By Paul Goble, Window on Eurasia

Moscow’s promotion of the Great Victory in World War II, the basis of the current regime’s legitimacy, has contributed to an increasingly positive image of Stalin; and that in turn, experts on the North Caucasus say, has led to a serious reduction of attention to the mass deportations and the whitewashing of this crime against humanity.
On the one hand, they say, this shift means that ever fewer people in the region know about the horrific events surrounding deportation and its impact on many things to this day. But on the other, the failure to talk about this issue has not made it go away but rather driven it underground and contributed to radicalization of opinion.

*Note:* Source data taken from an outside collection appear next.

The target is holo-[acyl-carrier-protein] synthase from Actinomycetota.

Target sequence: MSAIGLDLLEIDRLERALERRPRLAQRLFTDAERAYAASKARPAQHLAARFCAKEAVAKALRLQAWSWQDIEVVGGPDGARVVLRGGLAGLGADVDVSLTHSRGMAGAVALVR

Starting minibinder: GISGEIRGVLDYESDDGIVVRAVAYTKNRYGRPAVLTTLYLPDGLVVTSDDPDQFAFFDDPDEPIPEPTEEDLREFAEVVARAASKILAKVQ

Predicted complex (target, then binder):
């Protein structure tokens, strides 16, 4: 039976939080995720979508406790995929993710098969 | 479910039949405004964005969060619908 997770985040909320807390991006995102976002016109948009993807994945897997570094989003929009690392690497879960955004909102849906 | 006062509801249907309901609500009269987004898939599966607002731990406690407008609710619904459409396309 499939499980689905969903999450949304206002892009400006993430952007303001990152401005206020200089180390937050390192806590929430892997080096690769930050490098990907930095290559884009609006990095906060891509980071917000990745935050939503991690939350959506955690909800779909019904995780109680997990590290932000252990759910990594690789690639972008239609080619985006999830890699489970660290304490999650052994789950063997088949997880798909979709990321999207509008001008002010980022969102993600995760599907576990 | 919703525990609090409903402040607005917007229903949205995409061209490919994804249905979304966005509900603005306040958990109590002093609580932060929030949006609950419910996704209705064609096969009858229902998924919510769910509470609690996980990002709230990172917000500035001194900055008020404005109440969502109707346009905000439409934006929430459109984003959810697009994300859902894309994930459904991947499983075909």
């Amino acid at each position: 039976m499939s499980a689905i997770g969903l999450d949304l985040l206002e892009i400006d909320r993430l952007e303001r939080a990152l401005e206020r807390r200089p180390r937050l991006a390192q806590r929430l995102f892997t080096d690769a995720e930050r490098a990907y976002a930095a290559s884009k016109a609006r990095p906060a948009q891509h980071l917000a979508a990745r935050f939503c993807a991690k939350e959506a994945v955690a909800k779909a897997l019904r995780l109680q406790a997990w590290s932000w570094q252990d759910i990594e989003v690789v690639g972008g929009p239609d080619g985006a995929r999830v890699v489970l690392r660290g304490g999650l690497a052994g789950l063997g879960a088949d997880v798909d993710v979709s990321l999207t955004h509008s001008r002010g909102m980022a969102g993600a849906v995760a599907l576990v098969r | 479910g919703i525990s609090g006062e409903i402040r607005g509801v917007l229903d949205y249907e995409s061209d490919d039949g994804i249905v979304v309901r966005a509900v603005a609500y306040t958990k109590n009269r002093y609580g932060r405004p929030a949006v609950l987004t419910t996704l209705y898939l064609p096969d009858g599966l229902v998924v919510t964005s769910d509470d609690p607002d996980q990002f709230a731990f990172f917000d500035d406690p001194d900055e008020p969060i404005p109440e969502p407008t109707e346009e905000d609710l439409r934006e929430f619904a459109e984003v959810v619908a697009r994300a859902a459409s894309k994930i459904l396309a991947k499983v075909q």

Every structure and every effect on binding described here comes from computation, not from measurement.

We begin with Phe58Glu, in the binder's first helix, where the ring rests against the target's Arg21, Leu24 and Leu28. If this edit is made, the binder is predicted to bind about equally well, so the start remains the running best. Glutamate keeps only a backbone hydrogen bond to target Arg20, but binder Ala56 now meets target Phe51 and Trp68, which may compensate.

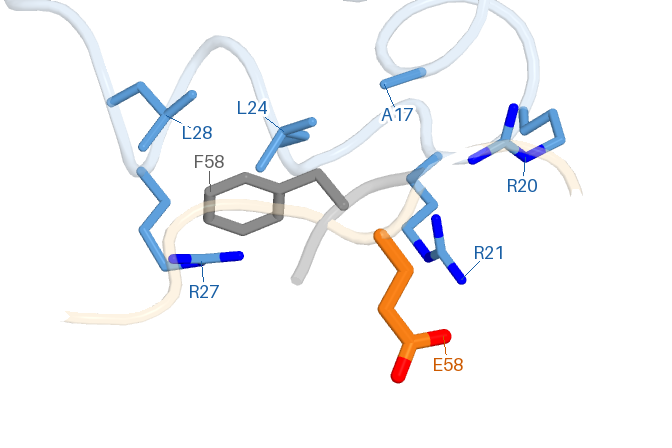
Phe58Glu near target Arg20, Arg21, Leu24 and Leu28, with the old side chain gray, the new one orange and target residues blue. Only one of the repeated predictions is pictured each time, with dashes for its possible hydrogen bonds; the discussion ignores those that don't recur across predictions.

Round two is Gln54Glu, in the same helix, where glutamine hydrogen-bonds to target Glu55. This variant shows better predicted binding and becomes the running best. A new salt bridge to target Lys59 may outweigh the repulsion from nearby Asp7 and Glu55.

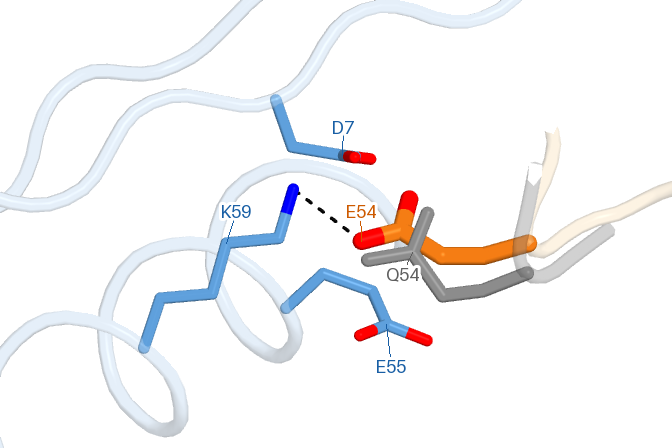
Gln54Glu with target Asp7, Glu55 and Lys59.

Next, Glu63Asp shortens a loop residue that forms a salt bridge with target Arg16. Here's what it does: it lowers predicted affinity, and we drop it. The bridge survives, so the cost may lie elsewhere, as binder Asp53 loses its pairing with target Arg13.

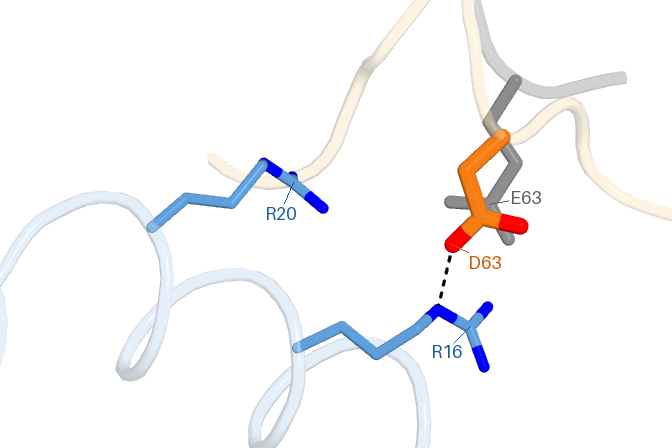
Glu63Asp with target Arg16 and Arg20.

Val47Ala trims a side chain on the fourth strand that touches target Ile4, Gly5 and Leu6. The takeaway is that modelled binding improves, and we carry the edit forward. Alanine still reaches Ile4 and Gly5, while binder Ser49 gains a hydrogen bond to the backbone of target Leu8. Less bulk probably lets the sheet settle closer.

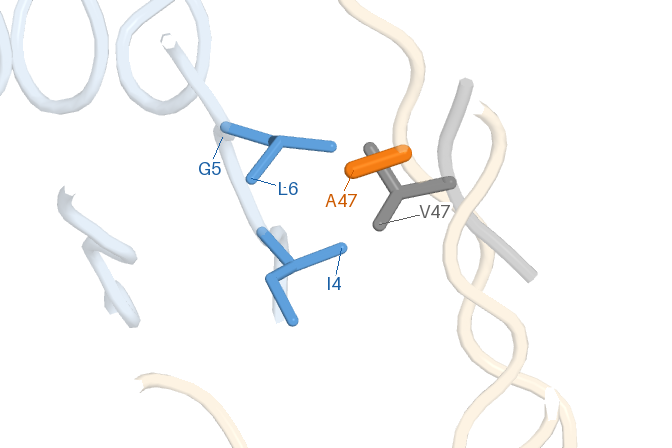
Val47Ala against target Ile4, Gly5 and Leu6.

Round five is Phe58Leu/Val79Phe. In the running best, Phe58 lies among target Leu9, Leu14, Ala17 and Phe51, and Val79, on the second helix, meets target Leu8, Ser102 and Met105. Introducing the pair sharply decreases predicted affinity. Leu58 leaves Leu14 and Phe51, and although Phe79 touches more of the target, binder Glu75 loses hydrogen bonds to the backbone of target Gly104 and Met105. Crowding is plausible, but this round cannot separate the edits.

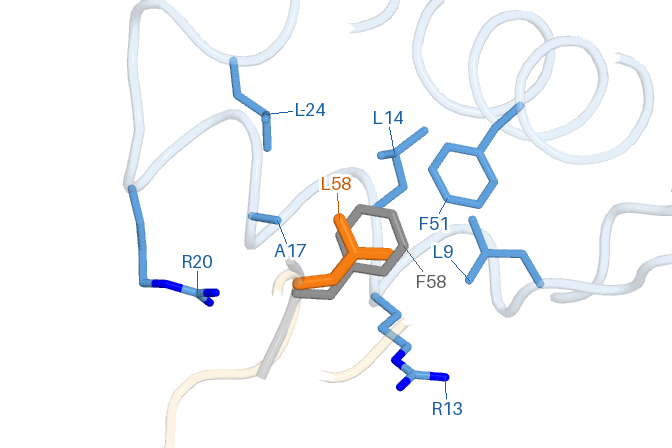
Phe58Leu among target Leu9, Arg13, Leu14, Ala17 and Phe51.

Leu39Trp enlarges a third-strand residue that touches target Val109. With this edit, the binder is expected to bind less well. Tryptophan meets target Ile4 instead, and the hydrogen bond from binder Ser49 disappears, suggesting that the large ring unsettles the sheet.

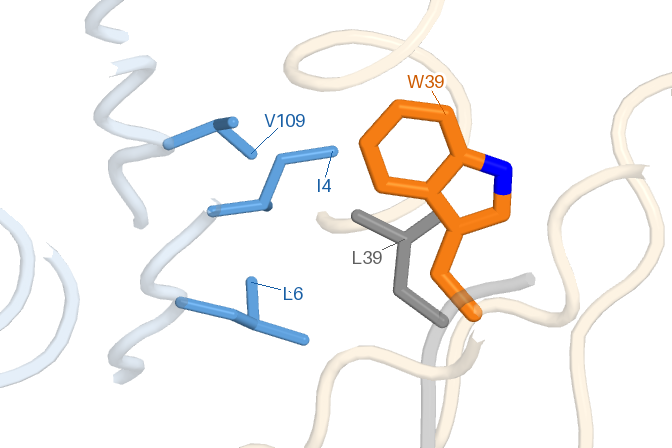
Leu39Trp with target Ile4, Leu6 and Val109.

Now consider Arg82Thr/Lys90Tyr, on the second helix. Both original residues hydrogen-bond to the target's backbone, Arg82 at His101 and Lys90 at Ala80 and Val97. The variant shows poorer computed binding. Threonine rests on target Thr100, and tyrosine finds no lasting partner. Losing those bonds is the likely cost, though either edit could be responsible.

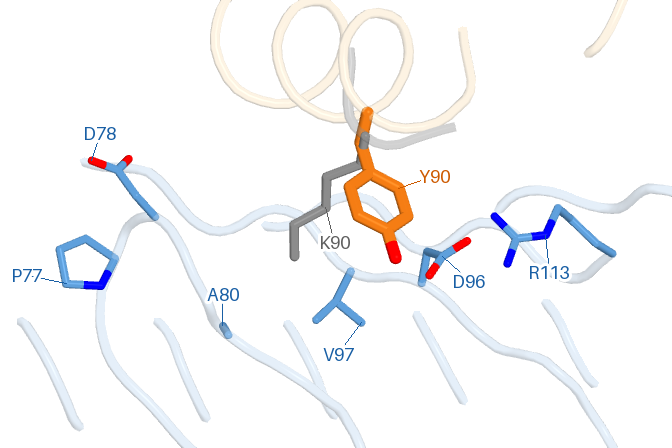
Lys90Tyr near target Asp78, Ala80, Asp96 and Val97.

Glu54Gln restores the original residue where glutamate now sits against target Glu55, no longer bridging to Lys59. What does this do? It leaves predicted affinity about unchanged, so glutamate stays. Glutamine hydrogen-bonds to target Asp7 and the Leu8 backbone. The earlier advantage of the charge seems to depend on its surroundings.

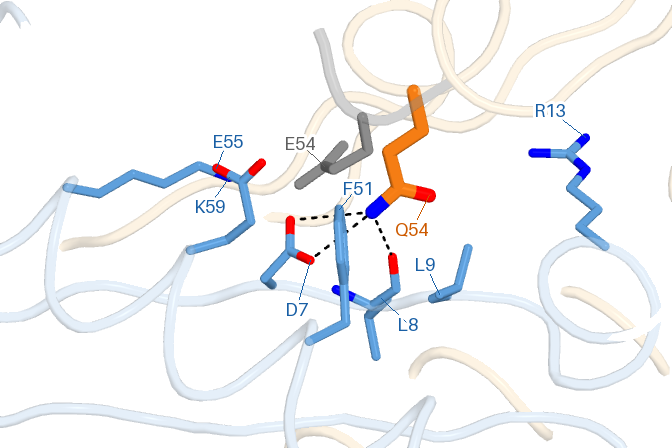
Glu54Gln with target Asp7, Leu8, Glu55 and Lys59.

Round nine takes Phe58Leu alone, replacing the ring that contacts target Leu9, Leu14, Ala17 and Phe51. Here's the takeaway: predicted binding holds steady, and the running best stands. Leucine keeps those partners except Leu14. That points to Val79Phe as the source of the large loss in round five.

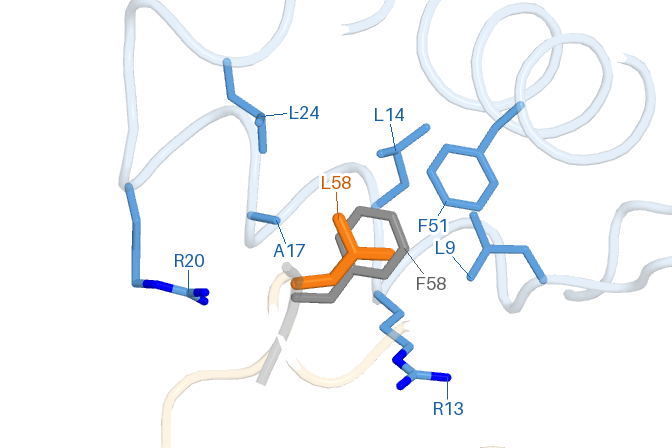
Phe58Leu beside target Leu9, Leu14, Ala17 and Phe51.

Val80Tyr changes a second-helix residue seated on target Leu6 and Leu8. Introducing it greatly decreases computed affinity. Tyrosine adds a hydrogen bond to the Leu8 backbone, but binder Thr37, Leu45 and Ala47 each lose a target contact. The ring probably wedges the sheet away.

Those are just some of the comments academic experts and activists made during an online discussion organized by the Kavkaz-Uzel news agency on “The Deportation of the Peoples of the North Caucasus in Historical Memory and Politics Now.” Naima Neflyasheva provides a selection of their remarks (kavkaz-uzel.eu/blogs/1927/posts/40918).
Among the most interesting are the following:
·         Viktor Shnirelman of the Moscow Institute of Ethnology and Anthropology says that “today, deportations during the period of the Great Fatherland War have been shifted to the periphery of historical memory so that they will not cast a shadow on the beautiful heroic picture” of that conflict the Kremlin wants to project. Many textbooks have dropped even the mention of the deportations, and those that do seldom provide a moral assessment of deportation, instead presenting it as a wartime necessity.

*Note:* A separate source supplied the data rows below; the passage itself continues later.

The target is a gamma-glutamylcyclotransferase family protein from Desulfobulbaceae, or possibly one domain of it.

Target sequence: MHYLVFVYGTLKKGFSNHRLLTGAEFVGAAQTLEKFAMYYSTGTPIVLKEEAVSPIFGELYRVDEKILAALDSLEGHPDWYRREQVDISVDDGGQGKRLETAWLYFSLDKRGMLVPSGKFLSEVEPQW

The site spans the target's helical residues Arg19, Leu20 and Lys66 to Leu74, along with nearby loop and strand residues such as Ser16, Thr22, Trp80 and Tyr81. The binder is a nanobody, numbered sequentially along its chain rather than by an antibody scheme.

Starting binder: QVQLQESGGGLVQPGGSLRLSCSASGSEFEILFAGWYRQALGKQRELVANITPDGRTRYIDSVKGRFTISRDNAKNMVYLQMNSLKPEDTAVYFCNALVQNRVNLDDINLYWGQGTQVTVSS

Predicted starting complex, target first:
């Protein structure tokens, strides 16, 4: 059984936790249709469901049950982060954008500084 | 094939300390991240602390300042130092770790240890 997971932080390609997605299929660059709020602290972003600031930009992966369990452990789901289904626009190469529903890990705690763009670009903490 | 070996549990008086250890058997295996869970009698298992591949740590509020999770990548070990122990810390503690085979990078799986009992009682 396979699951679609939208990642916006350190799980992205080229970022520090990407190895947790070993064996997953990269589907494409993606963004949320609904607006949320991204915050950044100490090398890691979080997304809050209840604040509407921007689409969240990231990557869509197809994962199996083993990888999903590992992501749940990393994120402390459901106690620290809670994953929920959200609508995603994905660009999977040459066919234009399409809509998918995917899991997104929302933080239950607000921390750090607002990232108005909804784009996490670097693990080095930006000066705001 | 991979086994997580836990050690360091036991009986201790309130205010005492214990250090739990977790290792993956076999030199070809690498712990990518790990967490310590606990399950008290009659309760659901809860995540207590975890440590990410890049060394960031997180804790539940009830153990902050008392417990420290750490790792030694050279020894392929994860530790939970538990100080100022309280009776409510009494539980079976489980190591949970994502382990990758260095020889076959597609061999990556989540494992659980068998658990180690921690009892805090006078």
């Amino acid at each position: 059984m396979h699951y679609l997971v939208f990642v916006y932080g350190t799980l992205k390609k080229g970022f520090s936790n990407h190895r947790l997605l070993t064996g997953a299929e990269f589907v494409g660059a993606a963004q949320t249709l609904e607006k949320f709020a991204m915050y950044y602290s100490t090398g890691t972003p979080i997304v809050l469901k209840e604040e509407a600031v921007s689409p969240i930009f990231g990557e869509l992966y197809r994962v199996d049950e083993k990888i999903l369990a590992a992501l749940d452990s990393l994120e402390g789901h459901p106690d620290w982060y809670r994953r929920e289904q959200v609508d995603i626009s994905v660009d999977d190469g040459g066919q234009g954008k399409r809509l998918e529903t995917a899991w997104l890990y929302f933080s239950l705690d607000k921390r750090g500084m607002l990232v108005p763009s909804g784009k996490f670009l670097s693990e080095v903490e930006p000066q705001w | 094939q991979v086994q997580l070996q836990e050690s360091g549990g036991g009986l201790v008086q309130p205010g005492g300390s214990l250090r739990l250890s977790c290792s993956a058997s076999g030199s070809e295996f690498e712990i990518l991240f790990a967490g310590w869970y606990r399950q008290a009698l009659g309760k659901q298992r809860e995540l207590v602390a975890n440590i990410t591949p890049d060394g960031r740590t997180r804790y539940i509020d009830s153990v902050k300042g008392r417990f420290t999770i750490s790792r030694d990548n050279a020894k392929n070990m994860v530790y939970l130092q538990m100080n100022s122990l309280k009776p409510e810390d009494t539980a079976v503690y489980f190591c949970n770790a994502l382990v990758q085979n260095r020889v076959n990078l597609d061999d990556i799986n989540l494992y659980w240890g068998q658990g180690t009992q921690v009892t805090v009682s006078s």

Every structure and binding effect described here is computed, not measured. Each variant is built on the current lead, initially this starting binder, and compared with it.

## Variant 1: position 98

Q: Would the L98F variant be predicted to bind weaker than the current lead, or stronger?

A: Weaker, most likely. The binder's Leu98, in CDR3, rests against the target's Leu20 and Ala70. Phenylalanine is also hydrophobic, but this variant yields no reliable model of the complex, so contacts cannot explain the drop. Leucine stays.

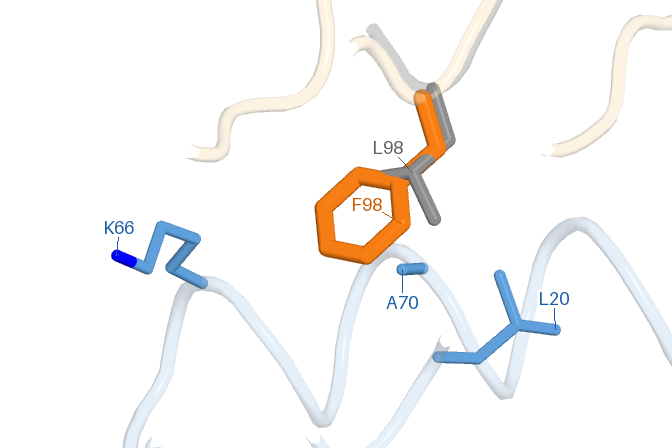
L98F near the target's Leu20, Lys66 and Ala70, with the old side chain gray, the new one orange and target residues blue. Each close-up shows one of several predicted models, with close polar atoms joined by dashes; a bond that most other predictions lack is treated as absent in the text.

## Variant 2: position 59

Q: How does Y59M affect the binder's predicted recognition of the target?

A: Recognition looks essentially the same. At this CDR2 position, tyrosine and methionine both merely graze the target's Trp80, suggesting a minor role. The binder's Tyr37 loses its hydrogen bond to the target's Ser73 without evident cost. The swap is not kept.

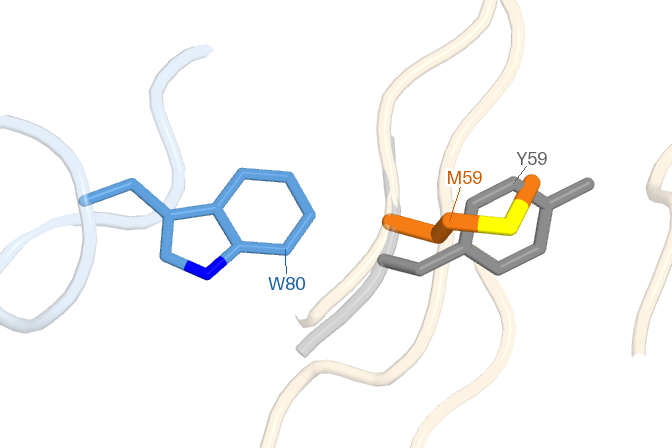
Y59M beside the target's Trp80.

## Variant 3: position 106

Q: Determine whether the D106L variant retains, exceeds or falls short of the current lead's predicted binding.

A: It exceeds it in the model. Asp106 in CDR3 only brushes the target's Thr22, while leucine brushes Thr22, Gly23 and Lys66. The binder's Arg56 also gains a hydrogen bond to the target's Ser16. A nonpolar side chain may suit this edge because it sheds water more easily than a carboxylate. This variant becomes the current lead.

·         Akhmet Yarlykapov of Moscow’s MGIMO points out that “alongside the ‘officially’ deported peoples, entire groups of the population were also in fact deported” – and sometimes twice, being moved into areas from which others had been moved and then moved out when the latter returned.

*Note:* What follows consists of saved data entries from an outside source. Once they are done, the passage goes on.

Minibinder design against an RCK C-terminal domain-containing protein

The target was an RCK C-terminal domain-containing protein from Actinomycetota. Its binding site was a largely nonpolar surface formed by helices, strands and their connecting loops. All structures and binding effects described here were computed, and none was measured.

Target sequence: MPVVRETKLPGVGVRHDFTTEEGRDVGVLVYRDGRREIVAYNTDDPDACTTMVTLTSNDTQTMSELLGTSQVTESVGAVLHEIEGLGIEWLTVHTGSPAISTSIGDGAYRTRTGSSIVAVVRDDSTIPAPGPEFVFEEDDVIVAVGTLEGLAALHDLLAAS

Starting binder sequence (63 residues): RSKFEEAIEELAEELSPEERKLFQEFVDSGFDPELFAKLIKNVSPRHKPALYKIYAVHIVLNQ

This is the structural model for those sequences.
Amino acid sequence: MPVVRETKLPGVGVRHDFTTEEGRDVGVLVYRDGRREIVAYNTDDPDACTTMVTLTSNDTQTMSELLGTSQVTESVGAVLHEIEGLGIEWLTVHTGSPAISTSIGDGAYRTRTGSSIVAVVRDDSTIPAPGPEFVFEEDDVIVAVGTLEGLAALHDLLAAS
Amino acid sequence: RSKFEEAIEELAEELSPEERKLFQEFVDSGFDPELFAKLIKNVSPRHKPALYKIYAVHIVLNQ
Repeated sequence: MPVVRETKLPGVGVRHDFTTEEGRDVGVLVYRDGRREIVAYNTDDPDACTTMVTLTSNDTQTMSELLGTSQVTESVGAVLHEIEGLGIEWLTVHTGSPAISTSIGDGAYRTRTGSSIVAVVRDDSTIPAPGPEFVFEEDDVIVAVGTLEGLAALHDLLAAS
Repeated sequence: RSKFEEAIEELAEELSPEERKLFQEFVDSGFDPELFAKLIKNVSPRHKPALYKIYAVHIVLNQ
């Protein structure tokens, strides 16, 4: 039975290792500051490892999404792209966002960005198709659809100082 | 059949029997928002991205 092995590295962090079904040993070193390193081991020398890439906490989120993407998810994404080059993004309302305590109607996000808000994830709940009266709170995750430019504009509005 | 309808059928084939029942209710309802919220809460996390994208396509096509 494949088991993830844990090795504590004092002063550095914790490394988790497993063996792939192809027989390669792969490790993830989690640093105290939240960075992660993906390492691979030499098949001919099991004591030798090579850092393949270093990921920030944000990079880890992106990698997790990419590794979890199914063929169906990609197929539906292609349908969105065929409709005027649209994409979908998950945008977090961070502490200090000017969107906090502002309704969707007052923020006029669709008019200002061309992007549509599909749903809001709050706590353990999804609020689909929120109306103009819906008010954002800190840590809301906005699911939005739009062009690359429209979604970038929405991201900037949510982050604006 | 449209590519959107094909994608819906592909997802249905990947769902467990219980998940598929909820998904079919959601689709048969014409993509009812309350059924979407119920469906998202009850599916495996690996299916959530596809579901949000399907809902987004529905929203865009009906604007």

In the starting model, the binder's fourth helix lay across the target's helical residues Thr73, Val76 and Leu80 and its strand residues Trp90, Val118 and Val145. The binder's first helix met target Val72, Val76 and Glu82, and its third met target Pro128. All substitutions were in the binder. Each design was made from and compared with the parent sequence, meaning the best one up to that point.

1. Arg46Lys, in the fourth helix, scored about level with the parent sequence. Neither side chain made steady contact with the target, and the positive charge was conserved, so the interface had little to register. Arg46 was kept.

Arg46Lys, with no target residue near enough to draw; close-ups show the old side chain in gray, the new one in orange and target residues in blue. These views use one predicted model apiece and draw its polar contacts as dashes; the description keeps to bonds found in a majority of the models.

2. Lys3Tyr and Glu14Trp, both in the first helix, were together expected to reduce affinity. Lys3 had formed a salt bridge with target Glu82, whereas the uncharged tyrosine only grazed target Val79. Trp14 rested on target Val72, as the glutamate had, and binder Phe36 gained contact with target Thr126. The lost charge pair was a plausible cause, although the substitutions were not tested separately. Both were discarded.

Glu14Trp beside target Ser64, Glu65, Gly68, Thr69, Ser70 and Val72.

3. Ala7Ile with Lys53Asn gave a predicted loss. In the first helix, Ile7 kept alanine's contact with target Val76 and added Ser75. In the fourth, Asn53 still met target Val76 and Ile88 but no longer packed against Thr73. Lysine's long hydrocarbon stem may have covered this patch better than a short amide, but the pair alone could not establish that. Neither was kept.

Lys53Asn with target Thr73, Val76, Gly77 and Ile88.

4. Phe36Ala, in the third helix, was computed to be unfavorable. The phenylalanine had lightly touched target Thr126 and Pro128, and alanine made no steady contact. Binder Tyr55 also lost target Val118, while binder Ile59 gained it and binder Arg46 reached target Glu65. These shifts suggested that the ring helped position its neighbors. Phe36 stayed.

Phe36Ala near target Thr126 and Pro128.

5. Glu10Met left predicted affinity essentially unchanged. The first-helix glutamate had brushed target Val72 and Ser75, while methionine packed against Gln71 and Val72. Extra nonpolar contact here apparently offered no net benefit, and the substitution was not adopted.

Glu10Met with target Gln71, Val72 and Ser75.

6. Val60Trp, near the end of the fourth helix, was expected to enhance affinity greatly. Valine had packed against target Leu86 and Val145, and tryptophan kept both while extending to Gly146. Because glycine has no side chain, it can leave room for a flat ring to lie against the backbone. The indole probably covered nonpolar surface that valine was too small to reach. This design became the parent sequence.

·         Murat Shogenov, a psychologist at Kabardino-Balkar State University says that the one-sided approach the authorities now give to deportation is viewed by those who suffered as repressive. That may make memories of the deportation more marginal, but there are “risks” that what remain will become the basis of new conflicts.
·         Valentina Tanaylova of the Moscow Institute of Ethnology and Anthropology stresses that the situation varies from republic to republic with some republic leaders actively promoting the memorialization of the deportations while others have been trying to prevent that.
·         Madina Ramazayeva, a Grozny psychologist, says that her interviews with members of various generations show that there is in Chechnya almost a taboo among older people about discussing deportations.   
·         Anzhela Matieyva, an Ingush historian, says that in her republic “there are no problems with regard to the preservation of historical memory about the deportation. But Akhmet Kostoyev, an Ingush lawyer, says this is because everyone remembers given the continuing impact of deportations rather than because of any positive actions by the authorities. 
·         Tanzila Dzaurova, a specialist at the Ingush State Museum, says that unfortunately, there have been attempts recently to “justify the deportations,” adding that such efforts will “only make this problem more difficult and lead inter-ethnic relations into a dead end.” 
·         Kostoyev and Shnirelman offer some concluding remarks: Kostoyev says that any effort to “deny the criminality of the deportations” resembles attempt to “justify the Holocaust or other crimes against humanity.”  They must be countered. And Shnirelman adds that one of best ways is to integrate deportations into the more general issue of all who suffered from Stalinism throughout the USSR.